Historical population
| Census | Pop. | Note | %± |
| 2010 | 135 |  | — |
| 2020 | 140 |  | 3.7% |
U.S. Decennial Census

===2020 census===
As of the census of 2020, there were 140 people, 61 households, and 32 families residing in the community. The population density was 514.3 inhabitants per square mile (198.6/km^{2}). There were 69 housing units at an average density of 253.5 per square mile (97.9/km^{2}). The racial makeup of the community was 80.7% White, 1.4% Black or African American, 0.0% Native American, 0.0% Asian, 0.0% Pacific Islander, 8.6% from other races and 9.3% from two or more races. Hispanic or Latino persons of any race comprised 3.6% of the population.

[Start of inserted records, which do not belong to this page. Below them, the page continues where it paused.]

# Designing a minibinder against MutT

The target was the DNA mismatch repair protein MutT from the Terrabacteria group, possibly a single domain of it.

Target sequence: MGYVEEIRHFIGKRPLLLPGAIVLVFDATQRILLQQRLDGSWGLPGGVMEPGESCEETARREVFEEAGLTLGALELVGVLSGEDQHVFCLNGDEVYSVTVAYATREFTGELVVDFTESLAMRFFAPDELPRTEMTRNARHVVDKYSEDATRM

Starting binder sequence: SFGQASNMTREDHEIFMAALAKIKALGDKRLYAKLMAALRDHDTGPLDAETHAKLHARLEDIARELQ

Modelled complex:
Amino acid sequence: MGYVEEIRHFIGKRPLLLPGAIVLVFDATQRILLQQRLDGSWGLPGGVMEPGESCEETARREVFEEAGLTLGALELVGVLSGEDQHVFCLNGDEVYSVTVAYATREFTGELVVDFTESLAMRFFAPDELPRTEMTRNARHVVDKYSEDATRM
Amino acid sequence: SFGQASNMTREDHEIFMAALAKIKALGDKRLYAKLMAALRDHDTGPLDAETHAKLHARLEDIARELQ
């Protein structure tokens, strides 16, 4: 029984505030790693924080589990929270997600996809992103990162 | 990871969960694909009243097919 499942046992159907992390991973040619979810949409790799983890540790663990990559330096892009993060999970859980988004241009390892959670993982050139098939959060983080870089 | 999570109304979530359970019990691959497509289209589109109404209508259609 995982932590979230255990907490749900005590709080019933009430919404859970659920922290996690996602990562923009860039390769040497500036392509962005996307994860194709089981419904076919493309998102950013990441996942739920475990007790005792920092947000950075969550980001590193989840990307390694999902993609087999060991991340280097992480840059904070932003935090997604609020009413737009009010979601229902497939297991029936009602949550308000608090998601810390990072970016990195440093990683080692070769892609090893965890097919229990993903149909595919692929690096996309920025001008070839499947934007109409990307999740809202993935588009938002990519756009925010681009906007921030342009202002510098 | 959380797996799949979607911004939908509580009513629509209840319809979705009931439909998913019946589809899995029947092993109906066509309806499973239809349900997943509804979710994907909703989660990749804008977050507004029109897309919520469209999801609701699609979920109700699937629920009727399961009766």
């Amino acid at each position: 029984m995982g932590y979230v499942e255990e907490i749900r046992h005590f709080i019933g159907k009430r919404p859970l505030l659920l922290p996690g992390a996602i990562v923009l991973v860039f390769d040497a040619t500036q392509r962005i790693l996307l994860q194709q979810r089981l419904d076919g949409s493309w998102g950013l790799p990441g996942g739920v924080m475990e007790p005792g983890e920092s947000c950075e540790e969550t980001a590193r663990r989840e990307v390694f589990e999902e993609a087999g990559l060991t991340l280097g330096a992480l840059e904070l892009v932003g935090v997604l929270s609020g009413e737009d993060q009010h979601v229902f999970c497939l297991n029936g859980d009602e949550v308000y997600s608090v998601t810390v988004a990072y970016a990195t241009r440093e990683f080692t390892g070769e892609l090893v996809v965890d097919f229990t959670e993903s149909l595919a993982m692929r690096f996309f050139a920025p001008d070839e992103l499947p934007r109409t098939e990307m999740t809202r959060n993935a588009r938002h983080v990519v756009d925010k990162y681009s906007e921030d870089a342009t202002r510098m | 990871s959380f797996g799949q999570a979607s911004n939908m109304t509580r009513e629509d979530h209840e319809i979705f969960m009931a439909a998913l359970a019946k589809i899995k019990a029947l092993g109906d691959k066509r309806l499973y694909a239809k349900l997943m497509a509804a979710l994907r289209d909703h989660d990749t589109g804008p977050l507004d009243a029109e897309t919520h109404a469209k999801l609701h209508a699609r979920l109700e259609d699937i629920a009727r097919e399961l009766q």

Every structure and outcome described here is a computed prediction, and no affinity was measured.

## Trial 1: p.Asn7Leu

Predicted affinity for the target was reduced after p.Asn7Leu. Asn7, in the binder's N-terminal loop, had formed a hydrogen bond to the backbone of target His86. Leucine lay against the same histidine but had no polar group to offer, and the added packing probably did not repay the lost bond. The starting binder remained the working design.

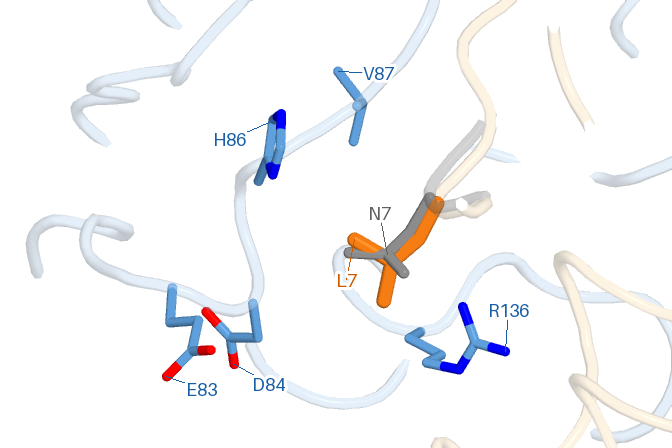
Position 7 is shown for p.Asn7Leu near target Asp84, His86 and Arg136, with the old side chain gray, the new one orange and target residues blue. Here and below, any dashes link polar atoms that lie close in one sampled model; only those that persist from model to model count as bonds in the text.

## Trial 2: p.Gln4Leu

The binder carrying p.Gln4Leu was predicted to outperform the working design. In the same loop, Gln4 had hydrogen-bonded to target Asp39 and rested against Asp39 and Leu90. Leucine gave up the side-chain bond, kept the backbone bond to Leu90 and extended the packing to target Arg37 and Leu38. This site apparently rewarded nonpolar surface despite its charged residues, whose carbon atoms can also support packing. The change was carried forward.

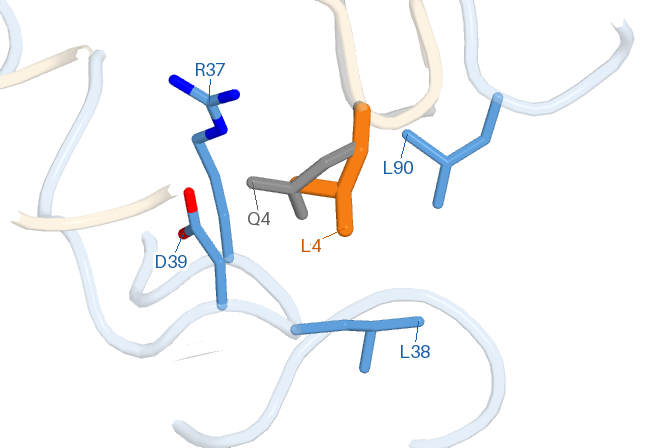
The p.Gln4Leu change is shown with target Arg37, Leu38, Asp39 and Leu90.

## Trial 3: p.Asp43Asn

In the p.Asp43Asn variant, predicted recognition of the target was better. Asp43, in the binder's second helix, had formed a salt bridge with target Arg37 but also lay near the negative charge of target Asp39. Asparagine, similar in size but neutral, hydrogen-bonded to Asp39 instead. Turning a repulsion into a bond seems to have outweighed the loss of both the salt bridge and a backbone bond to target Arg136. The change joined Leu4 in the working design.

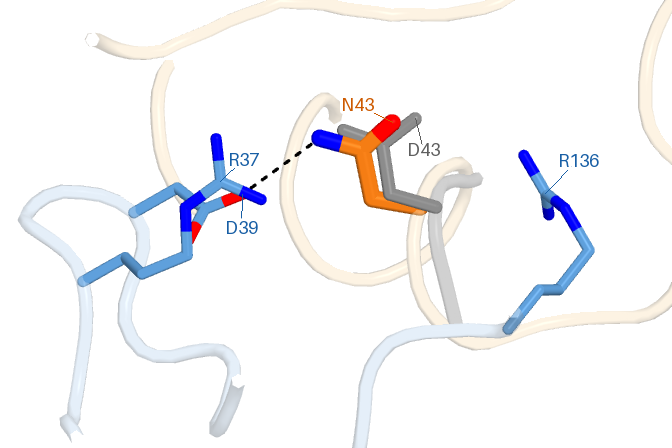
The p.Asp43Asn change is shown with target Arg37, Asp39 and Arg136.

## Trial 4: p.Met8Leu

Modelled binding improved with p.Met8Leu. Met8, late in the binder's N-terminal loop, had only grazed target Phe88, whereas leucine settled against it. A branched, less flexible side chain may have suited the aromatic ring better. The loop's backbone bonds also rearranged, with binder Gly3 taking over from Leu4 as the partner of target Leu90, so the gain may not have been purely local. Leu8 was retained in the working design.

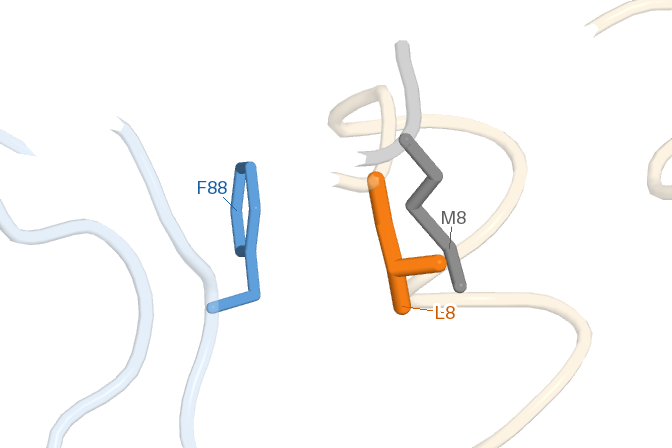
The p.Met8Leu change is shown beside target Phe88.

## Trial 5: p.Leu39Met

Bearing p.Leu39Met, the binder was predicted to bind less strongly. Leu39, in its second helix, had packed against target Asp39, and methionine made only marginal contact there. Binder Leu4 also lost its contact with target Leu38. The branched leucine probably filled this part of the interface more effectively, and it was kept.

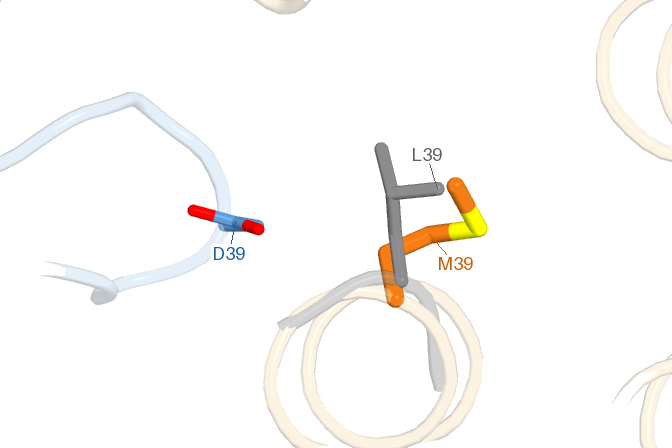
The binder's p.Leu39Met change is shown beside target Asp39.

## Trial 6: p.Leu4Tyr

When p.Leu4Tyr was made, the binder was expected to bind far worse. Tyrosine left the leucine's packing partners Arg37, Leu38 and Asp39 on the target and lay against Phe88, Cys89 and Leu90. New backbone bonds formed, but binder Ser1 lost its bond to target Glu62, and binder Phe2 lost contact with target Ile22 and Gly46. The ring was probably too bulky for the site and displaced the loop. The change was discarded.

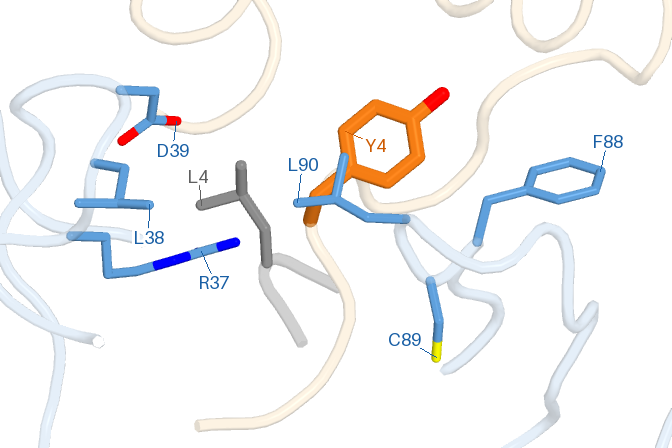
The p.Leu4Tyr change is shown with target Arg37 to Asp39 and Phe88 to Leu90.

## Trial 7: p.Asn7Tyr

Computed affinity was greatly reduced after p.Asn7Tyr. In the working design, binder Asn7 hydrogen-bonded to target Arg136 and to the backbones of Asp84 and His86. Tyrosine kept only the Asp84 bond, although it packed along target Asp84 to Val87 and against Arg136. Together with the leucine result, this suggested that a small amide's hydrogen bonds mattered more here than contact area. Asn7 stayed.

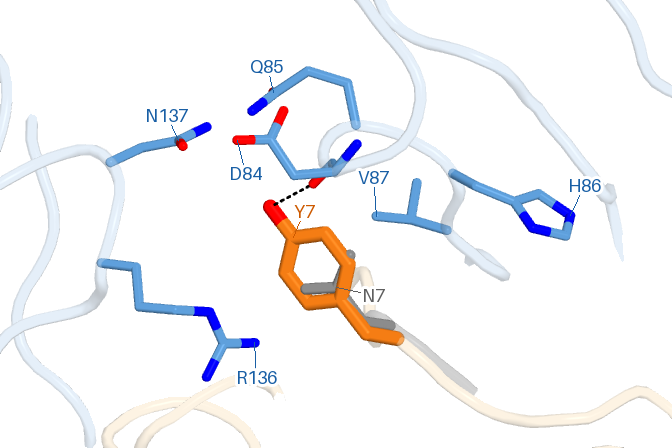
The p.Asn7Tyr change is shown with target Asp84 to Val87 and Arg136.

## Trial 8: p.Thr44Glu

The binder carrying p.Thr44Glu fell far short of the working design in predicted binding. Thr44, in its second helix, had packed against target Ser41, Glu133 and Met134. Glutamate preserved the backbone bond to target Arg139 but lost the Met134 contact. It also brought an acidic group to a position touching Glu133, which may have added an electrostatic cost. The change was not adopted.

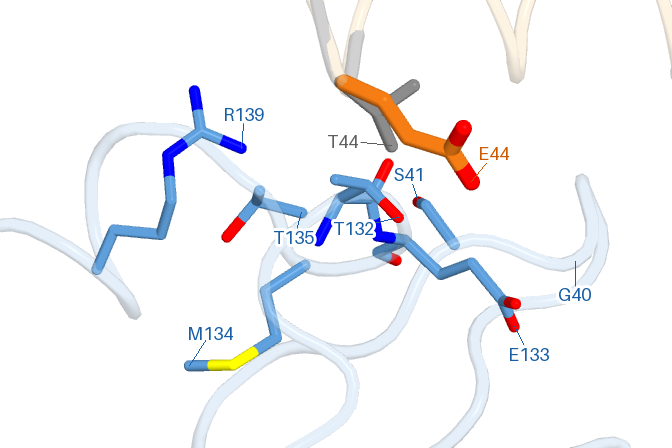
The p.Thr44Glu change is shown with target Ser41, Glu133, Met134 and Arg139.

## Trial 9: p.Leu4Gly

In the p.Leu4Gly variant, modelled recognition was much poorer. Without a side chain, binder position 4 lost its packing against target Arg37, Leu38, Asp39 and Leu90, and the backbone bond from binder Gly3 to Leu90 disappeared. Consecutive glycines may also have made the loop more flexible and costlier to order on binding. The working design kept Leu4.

Of the 61 households, 18.0% of which had children under the age of 18 living with them, 52.5% were married couples living together, 1.6% were cohabitating couples, 18.0% had a female householder with no spouse or partner present and 27.9% had a male householder with no spouse or partner present. 47.5% of all households were non-families. 45.9% of all households were made up of individuals, 29.5% had someone living alone who was 65 years old or older.

The median age in the community was 39.8 years. 17.9% of the residents were under the age of 20; 1.4% were between the ages of 20 and 24; 32.9% were from 25 and 44; 22.1% were from 45 and 64; and 25.7% were 65 years of age or older. The gender makeup of the community was 60.0% male and 40.0% female.